I'm not sure why I didn't post about this beforehand, but it's kind of a big deal. Rashmi invited me to speak and demo at the monthly BayCHI meeeting on information visualization. Eric and I went to PARC's auditorium to show a bit of our work among a group of other distinguished speakers.

Jock Mackinlay of Tableau Software was the main presenter, and spoke for an hour about his company's visualization software. It's sort of an Excel-for-visual-thinkers, and uses VizQL (a kind of visual analogue to SQL) to display and manipulate databases. Jock critiqued Excel's graphing features (simplistic, assume you already know what you want) and showed Tableau's possibilities for manipulating visual display of information and automagically assuming optimal displays for different collections of data. I was skeptical of the software's output when it was first described (How dare they replace the work of a competent designer!) but totally sold by the end of the demo.

Two reasons for this:

  1. Realistic goals. Tableau is a step above Excel, but not a huge one, and the information displays it supports are still within common visual expectations for normal people. This is advanced software for corporate Excel ninjas, not a generalized WattenbergBot.
  2. Deterministic results. Suggested graph styles are not arbitrary, and they have a deep set of rules for effective ways to display many kinds of information (categories, dates, numbers).

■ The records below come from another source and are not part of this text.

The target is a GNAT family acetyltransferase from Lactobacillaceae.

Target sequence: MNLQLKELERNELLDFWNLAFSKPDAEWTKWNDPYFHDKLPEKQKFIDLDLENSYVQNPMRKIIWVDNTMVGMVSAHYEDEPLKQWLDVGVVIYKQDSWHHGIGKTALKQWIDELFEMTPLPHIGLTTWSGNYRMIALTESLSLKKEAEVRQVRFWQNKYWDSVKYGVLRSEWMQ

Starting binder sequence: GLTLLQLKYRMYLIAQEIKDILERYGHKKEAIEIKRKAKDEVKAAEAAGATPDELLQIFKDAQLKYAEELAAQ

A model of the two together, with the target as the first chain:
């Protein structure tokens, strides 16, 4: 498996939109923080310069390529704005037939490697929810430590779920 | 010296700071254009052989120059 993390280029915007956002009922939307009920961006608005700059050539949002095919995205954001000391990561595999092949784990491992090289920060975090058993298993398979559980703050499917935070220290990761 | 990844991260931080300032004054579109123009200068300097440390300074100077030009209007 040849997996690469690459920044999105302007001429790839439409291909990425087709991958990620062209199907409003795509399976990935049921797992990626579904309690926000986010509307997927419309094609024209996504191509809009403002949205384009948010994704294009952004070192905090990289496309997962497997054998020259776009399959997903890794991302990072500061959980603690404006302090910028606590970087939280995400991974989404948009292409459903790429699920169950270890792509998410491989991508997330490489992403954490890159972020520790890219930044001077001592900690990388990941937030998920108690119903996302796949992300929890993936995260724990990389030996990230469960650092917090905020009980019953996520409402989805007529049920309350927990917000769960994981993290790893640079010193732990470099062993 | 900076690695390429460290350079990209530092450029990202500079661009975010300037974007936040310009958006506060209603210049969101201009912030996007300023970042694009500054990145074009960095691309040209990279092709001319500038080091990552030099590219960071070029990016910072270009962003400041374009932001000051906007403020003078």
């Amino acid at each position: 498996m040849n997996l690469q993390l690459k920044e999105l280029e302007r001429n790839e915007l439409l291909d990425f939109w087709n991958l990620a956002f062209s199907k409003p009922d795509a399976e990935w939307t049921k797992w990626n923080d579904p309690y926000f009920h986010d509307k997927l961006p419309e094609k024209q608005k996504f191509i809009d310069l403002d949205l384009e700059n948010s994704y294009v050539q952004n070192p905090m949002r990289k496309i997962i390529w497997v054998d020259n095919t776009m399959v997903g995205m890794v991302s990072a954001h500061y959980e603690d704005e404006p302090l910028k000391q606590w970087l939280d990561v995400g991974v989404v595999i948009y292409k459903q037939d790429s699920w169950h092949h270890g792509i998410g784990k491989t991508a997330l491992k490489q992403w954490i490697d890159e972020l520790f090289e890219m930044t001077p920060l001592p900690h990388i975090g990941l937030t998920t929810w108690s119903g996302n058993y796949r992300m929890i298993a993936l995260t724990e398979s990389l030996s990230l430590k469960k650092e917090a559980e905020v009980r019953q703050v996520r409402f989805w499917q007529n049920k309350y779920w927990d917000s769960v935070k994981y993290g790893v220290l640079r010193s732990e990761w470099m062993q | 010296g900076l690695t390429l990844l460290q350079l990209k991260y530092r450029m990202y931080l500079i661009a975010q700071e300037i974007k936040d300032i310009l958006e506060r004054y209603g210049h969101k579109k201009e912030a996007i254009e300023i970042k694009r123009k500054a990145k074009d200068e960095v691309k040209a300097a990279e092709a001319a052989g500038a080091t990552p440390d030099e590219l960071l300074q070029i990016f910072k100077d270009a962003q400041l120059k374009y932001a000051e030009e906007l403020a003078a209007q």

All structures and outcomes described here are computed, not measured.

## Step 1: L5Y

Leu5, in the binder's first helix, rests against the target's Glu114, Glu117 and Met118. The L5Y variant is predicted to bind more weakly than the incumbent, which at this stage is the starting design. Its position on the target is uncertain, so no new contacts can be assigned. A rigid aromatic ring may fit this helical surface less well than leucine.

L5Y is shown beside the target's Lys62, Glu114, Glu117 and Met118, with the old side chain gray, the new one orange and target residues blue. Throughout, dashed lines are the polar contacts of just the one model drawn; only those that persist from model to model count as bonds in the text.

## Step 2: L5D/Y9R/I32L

Jeff Heer followed with a ten-minute description of a force-directed graph of Friendster connections he produced using Prefuse, based on ethnographic research with Danah Boyd. Quote of the evening: "People played with the slider until the graph looked right, and then marvelled at how smart the algorithm was."

Josh On talked about TheyRule and other work, after doing a quick role-playing experiment with audience members. "Place your hand on the shoulder of the person in this group you've known the longest."

We finished out the evening, exceeding our alotted ten minutes by 50% because we didn't come to PARC to be succint, dammit! We showed five projects, breezing through Mappr, In The News, Root Markets, Cabspotting, and Backchannel.

The evening ended with a brief trip the British Bankers' Club in Menlo Park, and then home. Thanks Rashmi!